Schwarz’s project focused on poverty’s impact on health outcomes. She created a “pocket card” for clinicians to carry and use in clinic visits to initiate difficult conversations with their patients and their patients’ parents to uncover information about social determinants to health such as housing security, access to healthy food, and educational resources for children.
“The questions were carefully written to be sensitive and non-judgmental,” says Schwarz. “For example, ‘Do you ever have trouble paying for heat or electricity?’ ‘Do you have any questions about your immigration status?’”
Schwarz also helped lead a national campaign on child poverty as part of the American Academy of Pediatrics Advocacy Committee and co-authored an article published last winter in Pediatrics about the importance of advocating for children beyond the walls of a clinic.
Integrating advocacy with patient care
The Keystone schedule notably carves out time for afternoon visits to neighborhoods in Boston where residents perform community assessments. “The goal is for them to become advocates for their patients by becoming more aware of socioeconomic disparities and unique community resources,” says Distler.
Schwarz recalls the day she and a small group of residents took a bus to Dorchester, tasked with finding affordable child care, fresh food, safe parks and housing for a family of four. “That experience really helped us understand our patients more, and be better prepared to connect them to resources.”
While every residency program in the country must address advocacy in some way to comply with the new ACGME rules, Keystone stands out for its integrative, robust approach. “It’s definitely a model that can be replicated elsewhere,” says Schwarz.
Distler says the response from residents who have completed the program has been largely positive.
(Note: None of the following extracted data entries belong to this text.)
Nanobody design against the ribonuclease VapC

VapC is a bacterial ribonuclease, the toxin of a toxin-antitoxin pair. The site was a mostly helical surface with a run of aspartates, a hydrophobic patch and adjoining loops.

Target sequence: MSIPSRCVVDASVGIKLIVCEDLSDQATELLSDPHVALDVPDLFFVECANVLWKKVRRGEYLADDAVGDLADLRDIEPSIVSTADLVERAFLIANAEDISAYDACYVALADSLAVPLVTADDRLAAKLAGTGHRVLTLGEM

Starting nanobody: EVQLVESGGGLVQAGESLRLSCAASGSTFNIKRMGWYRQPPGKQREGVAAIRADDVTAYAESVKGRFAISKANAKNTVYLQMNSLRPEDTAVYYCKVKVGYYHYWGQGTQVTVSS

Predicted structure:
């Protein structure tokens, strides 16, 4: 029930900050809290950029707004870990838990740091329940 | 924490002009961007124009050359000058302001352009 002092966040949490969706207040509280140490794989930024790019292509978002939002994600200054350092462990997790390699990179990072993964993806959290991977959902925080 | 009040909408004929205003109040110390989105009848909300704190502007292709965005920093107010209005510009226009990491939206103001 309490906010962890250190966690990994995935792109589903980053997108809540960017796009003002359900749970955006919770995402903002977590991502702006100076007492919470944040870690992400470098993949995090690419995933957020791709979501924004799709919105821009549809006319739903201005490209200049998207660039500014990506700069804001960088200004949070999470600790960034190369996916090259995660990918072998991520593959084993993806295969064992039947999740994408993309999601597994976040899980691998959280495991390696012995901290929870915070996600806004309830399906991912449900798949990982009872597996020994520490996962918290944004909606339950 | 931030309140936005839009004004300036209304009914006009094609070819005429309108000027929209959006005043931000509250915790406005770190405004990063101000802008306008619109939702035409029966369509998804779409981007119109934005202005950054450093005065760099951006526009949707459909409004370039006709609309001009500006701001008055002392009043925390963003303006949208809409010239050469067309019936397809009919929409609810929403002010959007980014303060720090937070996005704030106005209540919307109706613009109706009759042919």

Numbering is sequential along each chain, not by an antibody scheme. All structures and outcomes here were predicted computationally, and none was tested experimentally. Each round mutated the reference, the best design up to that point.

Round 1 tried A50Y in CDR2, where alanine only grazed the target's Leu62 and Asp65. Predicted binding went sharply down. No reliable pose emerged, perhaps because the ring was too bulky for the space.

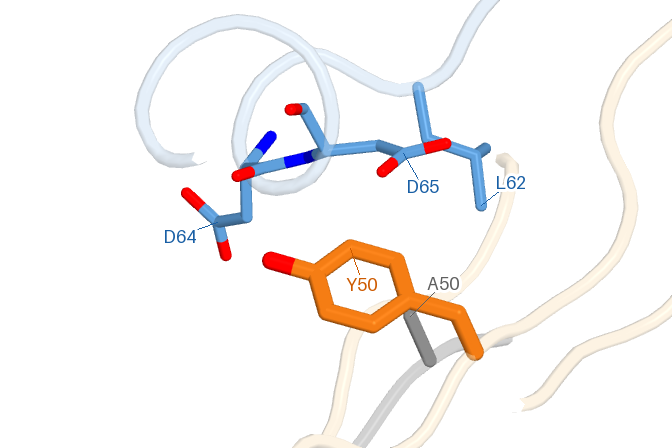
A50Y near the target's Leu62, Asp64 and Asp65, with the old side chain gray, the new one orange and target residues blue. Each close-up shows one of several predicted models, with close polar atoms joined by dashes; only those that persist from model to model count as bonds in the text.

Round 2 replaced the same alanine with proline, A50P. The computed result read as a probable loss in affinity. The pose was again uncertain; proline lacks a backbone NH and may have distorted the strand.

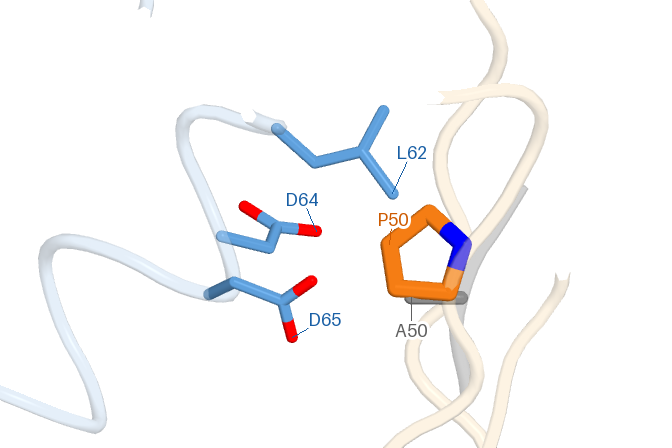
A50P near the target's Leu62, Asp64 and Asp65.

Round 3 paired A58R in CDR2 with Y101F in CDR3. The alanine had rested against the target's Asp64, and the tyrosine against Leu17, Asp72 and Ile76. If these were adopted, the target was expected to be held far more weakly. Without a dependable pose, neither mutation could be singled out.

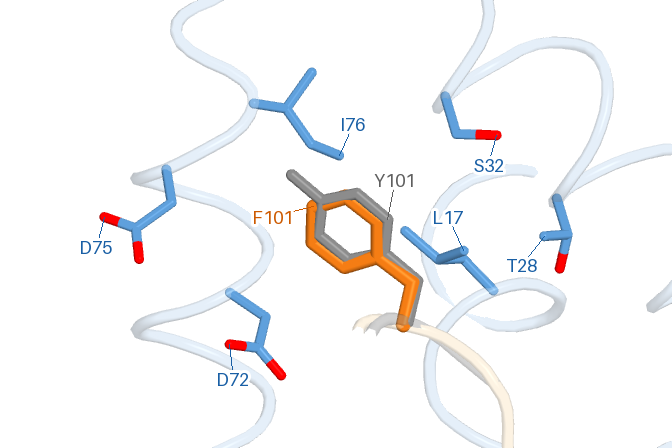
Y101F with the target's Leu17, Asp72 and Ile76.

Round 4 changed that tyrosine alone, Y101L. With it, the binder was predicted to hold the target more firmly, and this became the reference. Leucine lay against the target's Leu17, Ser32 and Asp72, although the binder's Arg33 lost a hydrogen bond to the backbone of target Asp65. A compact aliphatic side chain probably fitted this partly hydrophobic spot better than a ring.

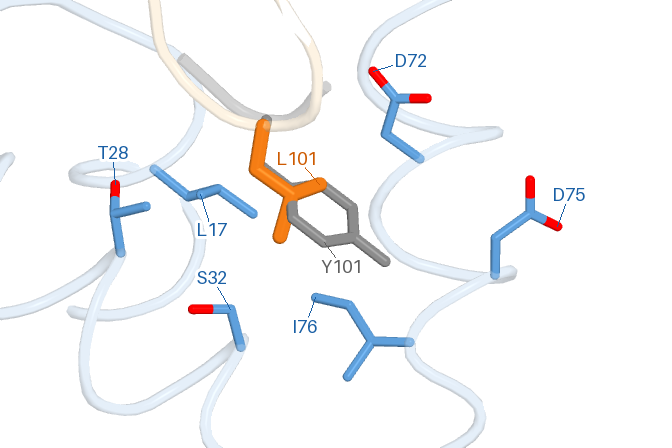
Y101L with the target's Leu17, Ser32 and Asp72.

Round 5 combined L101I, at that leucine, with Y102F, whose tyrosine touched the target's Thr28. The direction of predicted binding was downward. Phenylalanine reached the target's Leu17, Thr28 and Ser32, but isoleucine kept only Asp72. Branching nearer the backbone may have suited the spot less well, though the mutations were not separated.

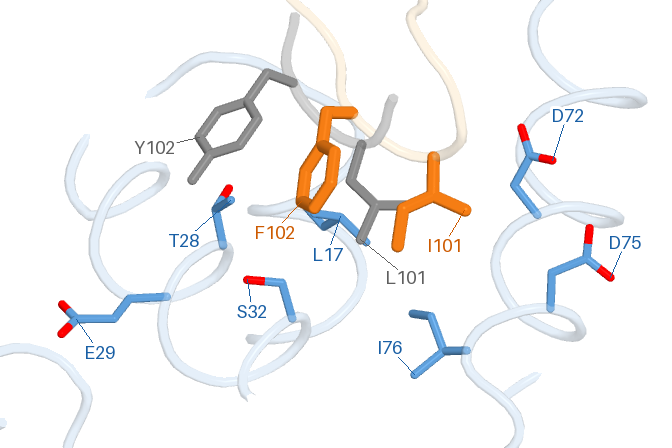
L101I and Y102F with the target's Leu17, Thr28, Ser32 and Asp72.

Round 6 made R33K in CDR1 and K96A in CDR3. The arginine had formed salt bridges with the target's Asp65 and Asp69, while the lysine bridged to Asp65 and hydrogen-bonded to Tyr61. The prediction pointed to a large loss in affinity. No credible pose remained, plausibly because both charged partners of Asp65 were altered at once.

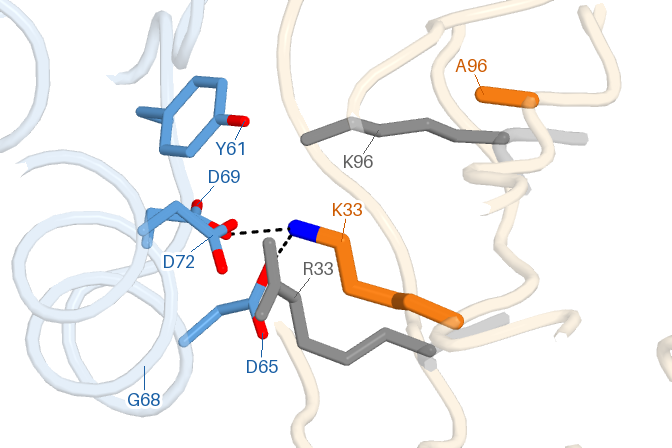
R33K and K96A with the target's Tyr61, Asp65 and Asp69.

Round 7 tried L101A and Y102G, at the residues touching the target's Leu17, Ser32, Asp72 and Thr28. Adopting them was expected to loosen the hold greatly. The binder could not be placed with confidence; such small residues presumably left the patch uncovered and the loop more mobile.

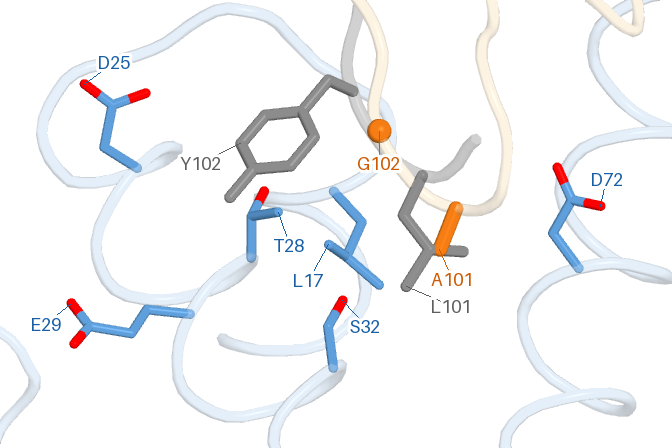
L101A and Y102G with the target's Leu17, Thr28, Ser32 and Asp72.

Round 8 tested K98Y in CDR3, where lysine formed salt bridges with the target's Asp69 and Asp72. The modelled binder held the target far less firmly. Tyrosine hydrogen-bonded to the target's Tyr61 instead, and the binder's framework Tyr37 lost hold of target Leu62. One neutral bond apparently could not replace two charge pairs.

While at first many thought Keystone would be a “lighter” schedule compared to a typical rotation, they soon realized that it wasn’t lighter, just different. “They were traveling across town a lot and had to be able to apply concepts as they learned them in real time,” says Distler. “It was fun to watch the residents think critically about their chosen issues, dig deep, and work on projects that had really far-reaching impacts.”